TASK OBJECTIVE: Beneath this line is the data. Output exactly the lines from the line with "Prediction: Y103->R/G107->N ranks" to the line with "How do an arginine", both ends included, and nothing more.

Data extracted from a collection:
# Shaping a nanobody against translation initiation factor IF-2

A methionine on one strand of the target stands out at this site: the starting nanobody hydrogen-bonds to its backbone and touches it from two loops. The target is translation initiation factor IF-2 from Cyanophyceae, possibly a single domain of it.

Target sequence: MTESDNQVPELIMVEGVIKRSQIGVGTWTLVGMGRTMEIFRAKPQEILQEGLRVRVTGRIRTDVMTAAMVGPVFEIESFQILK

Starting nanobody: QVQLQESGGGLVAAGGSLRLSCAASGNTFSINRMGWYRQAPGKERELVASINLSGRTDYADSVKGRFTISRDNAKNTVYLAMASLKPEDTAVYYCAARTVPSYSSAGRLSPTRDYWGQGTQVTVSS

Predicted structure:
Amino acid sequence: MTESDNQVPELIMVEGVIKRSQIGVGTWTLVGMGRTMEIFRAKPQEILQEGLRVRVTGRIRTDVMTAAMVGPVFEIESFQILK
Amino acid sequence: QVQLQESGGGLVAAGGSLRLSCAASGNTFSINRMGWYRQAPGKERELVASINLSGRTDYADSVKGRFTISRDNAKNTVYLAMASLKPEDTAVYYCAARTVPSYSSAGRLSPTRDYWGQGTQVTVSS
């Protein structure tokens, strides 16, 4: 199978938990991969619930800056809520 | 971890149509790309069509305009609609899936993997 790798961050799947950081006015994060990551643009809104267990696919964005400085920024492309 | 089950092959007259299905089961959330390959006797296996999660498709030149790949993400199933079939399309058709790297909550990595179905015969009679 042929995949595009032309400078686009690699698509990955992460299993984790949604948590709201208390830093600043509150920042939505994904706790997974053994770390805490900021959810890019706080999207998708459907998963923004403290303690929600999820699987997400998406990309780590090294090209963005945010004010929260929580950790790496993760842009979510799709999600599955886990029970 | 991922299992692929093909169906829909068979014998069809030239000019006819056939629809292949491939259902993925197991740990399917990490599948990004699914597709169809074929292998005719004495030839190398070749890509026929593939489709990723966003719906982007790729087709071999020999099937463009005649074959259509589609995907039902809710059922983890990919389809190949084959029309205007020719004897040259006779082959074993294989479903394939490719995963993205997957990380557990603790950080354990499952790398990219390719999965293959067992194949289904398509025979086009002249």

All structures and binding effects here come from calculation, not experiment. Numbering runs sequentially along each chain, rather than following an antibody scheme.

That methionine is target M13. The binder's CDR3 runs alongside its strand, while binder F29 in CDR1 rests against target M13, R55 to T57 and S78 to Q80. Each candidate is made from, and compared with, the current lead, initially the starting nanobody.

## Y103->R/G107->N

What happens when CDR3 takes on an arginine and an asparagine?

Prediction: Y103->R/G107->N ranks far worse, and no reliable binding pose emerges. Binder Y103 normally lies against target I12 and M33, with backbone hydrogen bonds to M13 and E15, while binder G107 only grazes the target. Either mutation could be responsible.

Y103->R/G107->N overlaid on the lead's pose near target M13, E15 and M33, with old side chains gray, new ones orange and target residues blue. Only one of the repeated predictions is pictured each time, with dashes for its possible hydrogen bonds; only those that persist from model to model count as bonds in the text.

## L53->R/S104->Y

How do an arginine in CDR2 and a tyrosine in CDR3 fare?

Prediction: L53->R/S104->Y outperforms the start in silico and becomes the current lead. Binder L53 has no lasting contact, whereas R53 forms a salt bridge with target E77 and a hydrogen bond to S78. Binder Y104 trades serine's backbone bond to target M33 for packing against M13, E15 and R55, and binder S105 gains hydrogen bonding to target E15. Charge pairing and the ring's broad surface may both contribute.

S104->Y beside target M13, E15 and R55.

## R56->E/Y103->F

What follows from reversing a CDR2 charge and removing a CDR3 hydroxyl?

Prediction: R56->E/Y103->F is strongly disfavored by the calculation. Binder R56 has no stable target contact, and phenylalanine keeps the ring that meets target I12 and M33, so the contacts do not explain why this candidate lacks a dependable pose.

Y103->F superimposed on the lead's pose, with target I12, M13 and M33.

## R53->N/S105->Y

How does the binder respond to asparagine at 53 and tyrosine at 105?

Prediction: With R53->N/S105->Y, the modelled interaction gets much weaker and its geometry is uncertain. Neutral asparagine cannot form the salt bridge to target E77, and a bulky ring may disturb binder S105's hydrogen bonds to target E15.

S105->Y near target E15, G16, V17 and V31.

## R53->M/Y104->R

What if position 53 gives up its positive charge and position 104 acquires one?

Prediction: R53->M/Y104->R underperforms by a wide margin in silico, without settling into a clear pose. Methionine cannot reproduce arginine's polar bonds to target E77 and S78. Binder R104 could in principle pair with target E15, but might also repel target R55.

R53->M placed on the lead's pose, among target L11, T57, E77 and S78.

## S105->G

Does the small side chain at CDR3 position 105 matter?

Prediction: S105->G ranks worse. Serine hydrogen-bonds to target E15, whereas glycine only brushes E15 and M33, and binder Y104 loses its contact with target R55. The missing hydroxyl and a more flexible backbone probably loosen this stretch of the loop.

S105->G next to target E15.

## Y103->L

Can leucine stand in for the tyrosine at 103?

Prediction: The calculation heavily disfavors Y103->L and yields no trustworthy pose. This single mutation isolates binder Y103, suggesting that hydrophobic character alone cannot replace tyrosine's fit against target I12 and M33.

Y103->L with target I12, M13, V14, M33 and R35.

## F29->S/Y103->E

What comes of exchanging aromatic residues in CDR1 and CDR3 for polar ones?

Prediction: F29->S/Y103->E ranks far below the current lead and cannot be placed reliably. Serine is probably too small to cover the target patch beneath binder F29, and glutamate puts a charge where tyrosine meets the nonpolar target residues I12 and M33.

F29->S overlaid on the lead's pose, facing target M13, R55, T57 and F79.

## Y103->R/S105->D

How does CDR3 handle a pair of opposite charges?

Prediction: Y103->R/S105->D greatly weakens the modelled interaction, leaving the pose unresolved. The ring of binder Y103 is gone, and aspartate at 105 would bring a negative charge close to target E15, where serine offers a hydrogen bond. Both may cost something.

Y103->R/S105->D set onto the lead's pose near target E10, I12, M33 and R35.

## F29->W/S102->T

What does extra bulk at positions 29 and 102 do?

SOLUTION FOR THIS EXERCISE:
Prediction: Y103->R/G107->N ranks far worse, and no reliable binding pose emerges. Binder Y103 normally lies against target I12 and M33, with backbone hydrogen bonds to M13 and E15, while binder G107 only grazes the target. Either mutation could be responsible.

Y103->R/G107->N overlaid on the lead's pose near target M13, E15 and M33, with old side chains gray, new ones orange and target residues blue. Only one of the repeated predictions is pictured each time, with dashes for its possible hydrogen bonds; only those that persist from model to model count as bonds in the text.

## L53->R/S104->Y

How do an arginine in CDR2 and a tyrosine in CDR3 fare?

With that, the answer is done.